Determine how many lines of the material below contain "complex". Report only that figure.

BEGIN

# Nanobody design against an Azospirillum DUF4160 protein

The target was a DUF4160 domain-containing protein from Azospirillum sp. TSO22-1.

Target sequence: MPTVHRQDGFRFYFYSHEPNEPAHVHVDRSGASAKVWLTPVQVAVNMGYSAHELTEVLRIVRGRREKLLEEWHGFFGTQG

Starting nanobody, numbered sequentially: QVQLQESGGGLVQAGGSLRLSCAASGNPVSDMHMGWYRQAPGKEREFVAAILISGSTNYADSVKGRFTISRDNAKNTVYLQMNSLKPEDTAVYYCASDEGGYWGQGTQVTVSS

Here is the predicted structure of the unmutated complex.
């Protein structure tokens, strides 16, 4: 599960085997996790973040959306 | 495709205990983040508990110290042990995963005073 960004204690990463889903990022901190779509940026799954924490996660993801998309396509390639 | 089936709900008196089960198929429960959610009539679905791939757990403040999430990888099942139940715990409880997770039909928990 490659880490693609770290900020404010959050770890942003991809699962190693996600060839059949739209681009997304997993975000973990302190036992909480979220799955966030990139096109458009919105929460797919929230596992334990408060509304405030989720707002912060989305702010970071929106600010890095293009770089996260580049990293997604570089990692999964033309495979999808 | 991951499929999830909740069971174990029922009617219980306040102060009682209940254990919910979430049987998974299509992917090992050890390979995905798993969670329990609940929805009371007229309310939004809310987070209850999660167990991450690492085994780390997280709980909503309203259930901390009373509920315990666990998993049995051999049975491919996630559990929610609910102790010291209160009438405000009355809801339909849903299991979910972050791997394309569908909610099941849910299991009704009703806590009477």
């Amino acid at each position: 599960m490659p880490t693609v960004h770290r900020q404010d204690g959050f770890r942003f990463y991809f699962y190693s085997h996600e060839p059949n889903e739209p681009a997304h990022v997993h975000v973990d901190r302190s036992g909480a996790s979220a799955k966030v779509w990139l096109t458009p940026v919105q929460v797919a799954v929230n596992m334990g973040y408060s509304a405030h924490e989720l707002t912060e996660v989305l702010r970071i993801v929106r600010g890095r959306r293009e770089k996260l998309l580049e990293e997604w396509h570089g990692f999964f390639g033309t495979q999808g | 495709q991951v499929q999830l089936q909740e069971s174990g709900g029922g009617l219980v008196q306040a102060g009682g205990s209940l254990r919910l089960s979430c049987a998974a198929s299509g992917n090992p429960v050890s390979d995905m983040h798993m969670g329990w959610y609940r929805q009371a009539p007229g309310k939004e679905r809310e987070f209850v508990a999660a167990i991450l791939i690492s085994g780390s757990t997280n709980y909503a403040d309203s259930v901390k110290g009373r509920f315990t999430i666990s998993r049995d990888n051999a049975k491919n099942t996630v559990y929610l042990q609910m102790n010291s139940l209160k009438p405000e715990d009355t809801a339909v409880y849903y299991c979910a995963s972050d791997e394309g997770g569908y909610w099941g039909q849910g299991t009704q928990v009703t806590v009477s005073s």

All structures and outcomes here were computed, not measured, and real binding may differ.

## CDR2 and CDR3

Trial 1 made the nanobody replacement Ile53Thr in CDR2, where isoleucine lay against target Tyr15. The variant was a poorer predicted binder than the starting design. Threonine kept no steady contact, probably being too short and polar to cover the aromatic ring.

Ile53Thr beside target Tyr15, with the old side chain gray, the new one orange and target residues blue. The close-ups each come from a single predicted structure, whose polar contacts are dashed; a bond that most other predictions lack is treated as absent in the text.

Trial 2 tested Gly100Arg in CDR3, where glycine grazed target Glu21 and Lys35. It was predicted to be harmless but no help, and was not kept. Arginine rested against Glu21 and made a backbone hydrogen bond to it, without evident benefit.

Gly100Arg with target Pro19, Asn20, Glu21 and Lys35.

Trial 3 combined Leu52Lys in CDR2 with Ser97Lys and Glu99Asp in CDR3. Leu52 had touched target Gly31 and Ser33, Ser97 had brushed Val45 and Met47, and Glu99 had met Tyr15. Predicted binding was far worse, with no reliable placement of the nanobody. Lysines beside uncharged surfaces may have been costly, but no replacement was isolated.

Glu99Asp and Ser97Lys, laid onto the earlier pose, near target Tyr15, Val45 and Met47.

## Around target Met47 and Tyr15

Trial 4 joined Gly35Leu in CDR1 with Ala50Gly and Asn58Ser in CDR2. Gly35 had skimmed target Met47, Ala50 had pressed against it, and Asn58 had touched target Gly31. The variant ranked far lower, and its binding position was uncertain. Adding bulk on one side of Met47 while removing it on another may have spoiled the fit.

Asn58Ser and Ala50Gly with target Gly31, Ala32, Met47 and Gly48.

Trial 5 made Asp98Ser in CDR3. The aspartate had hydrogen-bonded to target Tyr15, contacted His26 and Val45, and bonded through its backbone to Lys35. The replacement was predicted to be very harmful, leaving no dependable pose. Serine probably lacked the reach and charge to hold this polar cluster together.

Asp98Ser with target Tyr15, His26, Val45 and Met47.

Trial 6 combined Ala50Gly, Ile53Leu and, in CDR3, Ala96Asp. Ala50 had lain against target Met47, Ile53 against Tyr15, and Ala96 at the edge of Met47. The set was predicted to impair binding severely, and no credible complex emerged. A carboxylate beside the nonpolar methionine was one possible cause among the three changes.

END

- **RESULT FOR THIS EXERCISE**: 2